UPDATED 1 Sept: The EI library in London is temporarily closed to the public, as a precautionary measure in light of the ongoing COVID-19 situation. The Knowledge Service will still be answering email queries via email , or via live chats during working hours (09:15-17:00 GMT). Our e-library is always open for members here: eLibrary , for full-text access to over 200 e-books and millions of articles. Thank you for your patience.
Increased gas monetisation forecast for Africa
The African Energy Chamber has forecast increased gas monetisation across the continent on the back of a decarbonisation and industrialisation drive in its latest Africa energy outlook.

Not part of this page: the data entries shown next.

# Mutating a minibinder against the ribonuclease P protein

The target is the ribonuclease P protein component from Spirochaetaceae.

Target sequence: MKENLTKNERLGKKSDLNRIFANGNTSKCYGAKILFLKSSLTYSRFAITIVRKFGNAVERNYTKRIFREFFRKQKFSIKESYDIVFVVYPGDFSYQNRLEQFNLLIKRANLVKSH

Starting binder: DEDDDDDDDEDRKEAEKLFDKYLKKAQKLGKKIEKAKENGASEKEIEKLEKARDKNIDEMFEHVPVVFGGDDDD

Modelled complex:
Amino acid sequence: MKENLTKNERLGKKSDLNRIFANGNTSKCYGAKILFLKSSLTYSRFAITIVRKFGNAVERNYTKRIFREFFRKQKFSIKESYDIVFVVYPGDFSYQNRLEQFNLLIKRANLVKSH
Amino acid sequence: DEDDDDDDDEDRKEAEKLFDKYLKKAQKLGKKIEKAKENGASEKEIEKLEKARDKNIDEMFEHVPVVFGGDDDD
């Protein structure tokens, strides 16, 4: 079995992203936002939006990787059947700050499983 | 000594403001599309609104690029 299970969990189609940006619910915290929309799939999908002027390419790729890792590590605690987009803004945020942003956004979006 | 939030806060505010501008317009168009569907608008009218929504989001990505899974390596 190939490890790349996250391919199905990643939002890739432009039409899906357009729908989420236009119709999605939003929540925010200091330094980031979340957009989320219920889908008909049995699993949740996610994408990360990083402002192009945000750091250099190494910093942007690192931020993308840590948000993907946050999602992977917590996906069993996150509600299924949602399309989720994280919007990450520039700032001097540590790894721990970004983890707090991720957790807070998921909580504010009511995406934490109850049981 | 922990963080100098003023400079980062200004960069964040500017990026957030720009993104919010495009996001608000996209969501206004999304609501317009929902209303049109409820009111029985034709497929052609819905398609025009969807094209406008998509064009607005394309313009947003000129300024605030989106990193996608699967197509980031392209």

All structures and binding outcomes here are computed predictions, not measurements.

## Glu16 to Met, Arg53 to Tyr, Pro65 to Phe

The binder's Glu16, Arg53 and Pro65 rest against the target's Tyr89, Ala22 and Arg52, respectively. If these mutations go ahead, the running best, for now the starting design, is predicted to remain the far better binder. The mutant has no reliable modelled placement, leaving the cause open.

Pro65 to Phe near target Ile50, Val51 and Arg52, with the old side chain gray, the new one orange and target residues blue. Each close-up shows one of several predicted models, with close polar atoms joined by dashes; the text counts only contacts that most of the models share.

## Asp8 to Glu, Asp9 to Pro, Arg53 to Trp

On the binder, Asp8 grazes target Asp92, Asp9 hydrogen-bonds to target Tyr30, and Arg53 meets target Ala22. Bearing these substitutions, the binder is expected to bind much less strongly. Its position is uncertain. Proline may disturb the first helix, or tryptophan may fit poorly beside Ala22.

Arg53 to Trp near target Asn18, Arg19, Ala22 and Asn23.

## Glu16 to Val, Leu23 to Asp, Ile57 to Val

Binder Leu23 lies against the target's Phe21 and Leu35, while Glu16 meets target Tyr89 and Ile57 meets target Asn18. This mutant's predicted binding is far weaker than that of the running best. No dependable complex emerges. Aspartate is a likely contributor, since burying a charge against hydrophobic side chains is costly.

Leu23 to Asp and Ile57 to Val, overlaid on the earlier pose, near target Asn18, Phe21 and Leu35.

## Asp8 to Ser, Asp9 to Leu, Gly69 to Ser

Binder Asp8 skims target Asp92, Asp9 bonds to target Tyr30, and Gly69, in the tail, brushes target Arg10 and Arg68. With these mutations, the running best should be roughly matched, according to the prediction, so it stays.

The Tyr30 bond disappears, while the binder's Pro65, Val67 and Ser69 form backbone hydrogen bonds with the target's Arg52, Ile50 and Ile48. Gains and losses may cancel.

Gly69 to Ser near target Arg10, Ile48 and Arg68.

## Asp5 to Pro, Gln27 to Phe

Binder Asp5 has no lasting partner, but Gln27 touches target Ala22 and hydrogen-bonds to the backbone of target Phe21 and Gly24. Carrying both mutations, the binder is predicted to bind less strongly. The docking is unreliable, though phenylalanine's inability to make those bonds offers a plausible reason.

The report finds that while not insulated from the effects of COVID-19, gas markets have been less exposed than that of oil to the shocks of 2020, notably because the transport industry has been the most affected by the COVID-19 pandemic as it is more oil-demanding than gas. The global gas market was nevertheless already facing a glut of LNG before COVID-19, resulting in even more depressed prices as the pandemic’s impact on demand started to manifest in the spring of 2020. As a result, key reference prices in Europe, North America and Asia all have experienced negative pressure since the start of 2020, suggests the study.
Looking forward, the African Energy Chamber’s expectations for the global gas market fundamentals are to remain loose through 2021 on the back of weak COVID-19 induced demand and continued high supply of LNG before prices tighten significantly as LNG demand growth will outpace liquefaction capacity due to more delays in project sanctioning.
The forecast notably points to a tight LNG balance between 2023 and 2025, and along with it, a price spike. Following this period, there is a downside risk in prices for 2026 and 2027 driven by the potential of seeing a new wave of sanctioning activity during 2021 and 2022. Such future projects are expected to include ExxonMobil and Eni’s 15.2mn t/y Rovuma LNG terminal in Mozambique and expansion of BP and Kosmos Energy’s Greater Tortue Ahmeyim (GTA) FLNG project in Mauritania and Senegal.
Given the gas glut on global markets with corresponding depressed prices, the Chamber notes that there may now be an opportunity to stimulate more domestic gas consumption in Africa. Expanding infrastructure to displace diesel, and increased use of gas in the power mix and gas for industrial purposes are all initiatives that would benefit from the current low cost of gas. The report also notes that African officials and regulators have increasingly seized on the importance of natural gas and pushed for its adoption across industries, especially in key hydrocarbon markets in West, Central and Southern Africa. Nigeria for instance has declared 2020 the ‘Year of Gas’ and adopted a new gas transportation network code this year, and Senegal has embarked on a gas pipeline network project to construct a 155 km national gas grid.
Monetising gas makes even more sense in Africa given the continent’s very high flaring intensities. While Africa benefits from conventional and easy to extract hydrocarbons, the inability to prevent gas flaring nevertheless catapults the continent to the overall least carbon efficient continent at about 31 kg of CO2 emitted per boe produced, according to the report.
While 2018 is the last year with high quality data, projections towards 2025 nevertheless points to Africa overall not improving its position with emissions remaining above 30 kg of CO2 per boe. Only stronger monetisation of gas at home could justify using Africa’s gas reserves for industrial and power generation purposes instead of burning and wasting them, comments the African Energy Chamber. In doing so, Africa would not only reduce its carbon intensity, but also become more attractive to global investors seeking to allocate capital to the least carbon intensive projects possible.